===== Data supplied =====

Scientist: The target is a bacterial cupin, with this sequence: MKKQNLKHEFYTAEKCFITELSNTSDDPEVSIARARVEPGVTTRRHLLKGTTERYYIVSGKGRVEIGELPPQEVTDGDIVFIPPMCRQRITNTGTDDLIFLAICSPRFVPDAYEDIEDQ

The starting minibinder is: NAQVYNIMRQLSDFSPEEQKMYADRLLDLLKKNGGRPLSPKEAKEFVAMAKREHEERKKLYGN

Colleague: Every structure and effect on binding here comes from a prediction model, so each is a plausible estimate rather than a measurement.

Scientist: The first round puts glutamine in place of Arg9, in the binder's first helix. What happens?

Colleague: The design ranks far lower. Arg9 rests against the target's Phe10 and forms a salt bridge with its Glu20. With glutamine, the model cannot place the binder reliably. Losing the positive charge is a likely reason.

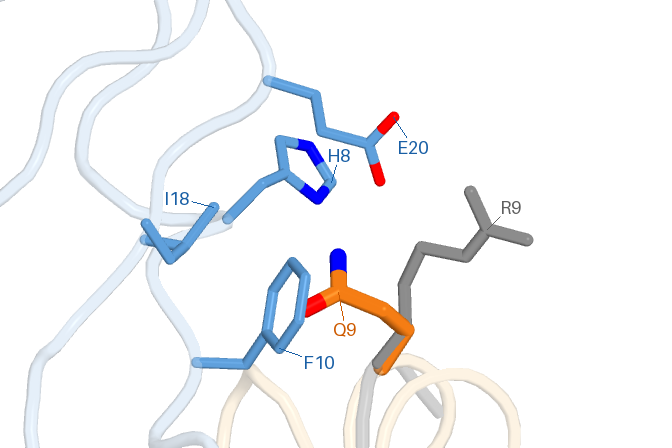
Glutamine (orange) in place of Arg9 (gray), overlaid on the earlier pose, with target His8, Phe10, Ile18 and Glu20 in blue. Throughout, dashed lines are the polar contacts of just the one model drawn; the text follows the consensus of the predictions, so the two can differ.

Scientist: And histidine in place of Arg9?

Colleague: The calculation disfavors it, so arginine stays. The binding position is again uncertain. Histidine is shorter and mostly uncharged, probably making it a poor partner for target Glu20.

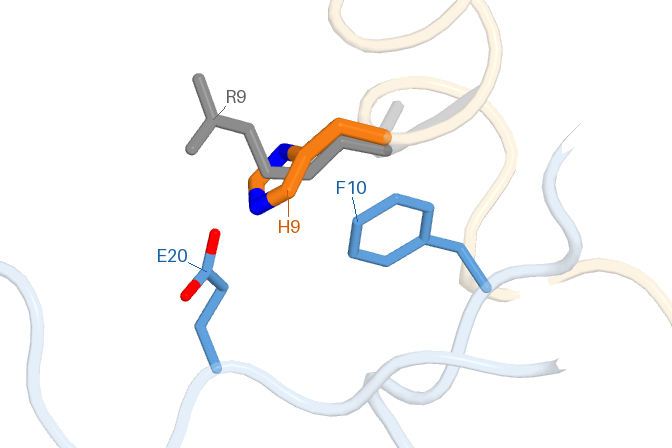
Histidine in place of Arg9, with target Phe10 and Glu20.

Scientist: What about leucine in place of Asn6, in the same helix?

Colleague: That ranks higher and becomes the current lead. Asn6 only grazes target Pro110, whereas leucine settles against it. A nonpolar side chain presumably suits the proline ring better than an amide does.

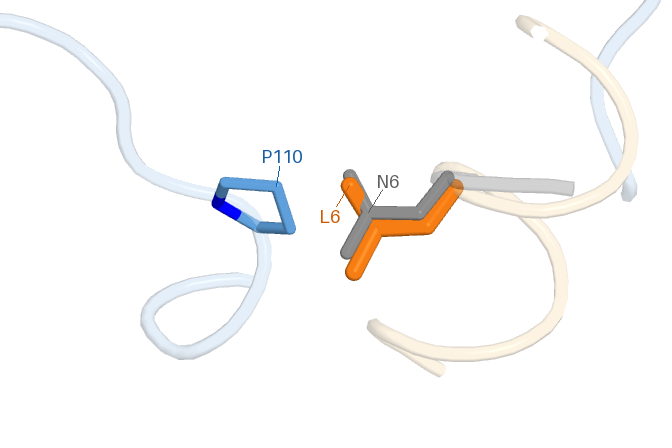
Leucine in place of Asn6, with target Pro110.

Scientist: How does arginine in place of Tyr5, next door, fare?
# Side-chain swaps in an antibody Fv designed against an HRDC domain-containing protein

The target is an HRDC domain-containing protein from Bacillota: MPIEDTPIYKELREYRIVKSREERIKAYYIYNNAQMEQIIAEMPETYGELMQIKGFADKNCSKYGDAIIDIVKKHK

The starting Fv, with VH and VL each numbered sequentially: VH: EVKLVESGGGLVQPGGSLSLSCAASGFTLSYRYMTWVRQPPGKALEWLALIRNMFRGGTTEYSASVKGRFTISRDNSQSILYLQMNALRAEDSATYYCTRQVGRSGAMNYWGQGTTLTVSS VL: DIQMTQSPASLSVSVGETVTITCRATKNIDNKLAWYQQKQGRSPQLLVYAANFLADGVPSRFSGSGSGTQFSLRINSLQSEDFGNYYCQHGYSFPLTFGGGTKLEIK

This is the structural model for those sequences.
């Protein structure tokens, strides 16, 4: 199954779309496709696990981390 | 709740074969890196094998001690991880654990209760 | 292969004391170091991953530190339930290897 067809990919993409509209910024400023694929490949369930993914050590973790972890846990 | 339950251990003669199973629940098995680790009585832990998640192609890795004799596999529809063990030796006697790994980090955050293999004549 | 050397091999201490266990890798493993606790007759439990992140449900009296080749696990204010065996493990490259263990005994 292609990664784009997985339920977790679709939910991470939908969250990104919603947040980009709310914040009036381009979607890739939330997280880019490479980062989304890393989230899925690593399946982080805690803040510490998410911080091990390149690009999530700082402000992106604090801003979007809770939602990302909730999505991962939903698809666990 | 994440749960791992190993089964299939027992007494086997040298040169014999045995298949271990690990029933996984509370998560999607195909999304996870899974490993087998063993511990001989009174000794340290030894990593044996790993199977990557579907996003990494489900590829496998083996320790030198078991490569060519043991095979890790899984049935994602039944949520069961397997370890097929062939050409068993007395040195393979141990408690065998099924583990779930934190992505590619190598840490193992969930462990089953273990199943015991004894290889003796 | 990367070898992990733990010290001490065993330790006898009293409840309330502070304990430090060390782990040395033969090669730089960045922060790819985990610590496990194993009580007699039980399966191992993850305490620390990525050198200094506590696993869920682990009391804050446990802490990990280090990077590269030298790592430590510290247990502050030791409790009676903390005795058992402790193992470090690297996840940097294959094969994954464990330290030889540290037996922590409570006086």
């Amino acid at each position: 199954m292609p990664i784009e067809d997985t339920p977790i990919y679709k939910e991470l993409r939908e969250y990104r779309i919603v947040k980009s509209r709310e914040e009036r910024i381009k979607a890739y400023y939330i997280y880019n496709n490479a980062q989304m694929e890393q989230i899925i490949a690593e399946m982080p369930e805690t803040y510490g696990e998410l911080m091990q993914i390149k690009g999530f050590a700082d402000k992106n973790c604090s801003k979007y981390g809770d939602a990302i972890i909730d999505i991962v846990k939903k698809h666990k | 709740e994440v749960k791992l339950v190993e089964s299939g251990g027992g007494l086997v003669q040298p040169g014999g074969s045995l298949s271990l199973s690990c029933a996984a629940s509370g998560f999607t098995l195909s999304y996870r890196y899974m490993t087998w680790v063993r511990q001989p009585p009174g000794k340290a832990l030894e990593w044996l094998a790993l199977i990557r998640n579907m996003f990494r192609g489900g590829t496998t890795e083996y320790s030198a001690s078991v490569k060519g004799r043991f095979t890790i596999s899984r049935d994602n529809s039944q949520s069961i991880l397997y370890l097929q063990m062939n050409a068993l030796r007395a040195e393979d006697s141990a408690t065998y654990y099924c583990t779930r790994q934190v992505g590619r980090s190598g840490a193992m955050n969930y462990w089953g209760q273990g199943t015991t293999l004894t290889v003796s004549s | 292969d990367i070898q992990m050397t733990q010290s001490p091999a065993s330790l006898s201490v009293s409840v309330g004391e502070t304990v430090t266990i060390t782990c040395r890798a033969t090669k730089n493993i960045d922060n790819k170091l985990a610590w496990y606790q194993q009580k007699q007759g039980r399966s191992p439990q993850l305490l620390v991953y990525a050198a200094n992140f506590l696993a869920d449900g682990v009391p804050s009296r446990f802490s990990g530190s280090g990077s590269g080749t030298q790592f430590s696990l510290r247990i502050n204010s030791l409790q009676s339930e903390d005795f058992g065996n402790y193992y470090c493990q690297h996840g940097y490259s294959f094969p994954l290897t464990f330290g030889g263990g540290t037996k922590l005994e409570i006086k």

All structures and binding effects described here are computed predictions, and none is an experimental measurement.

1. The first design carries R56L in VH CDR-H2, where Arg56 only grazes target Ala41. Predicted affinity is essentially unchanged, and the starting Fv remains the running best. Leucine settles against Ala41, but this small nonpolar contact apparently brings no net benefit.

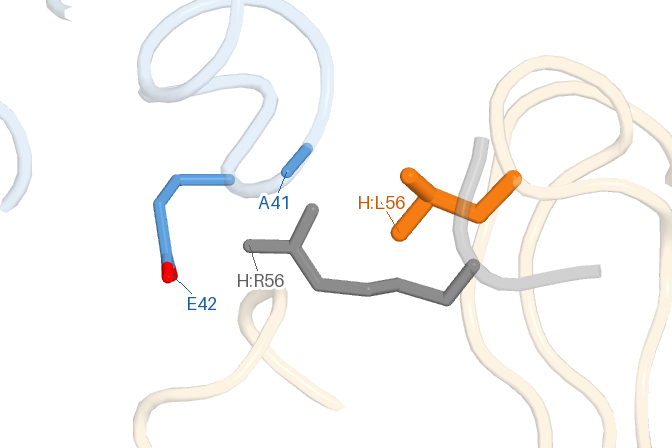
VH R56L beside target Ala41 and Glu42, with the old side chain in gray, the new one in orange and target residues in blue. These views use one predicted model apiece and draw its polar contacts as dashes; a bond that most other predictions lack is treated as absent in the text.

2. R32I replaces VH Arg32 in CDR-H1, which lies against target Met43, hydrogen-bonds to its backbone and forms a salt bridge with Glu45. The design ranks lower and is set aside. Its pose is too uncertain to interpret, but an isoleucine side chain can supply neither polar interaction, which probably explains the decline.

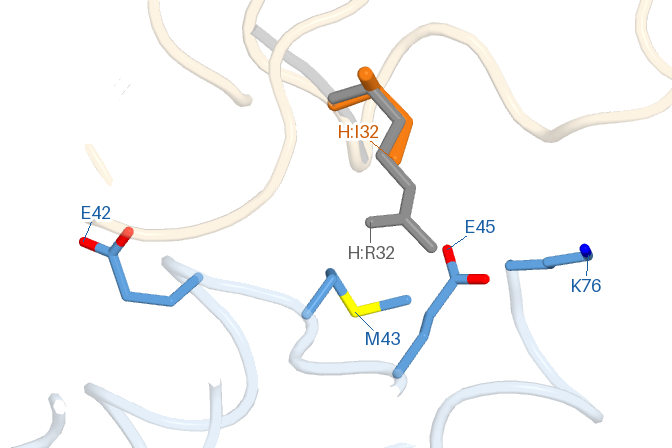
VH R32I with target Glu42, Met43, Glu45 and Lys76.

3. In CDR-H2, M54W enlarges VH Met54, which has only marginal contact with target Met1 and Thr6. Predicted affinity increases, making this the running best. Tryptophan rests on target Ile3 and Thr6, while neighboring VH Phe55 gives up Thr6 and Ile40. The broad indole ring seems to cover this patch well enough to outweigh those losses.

=====

Task for the records above: copy every line in which the word "measurement" occurs.

_Response for this exercise_
Colleague: Every structure and effect on binding here comes from a prediction model, so each is a plausible estimate rather than a measurement.
All structures and binding effects described here are computed predictions, and none is an experimental measurement.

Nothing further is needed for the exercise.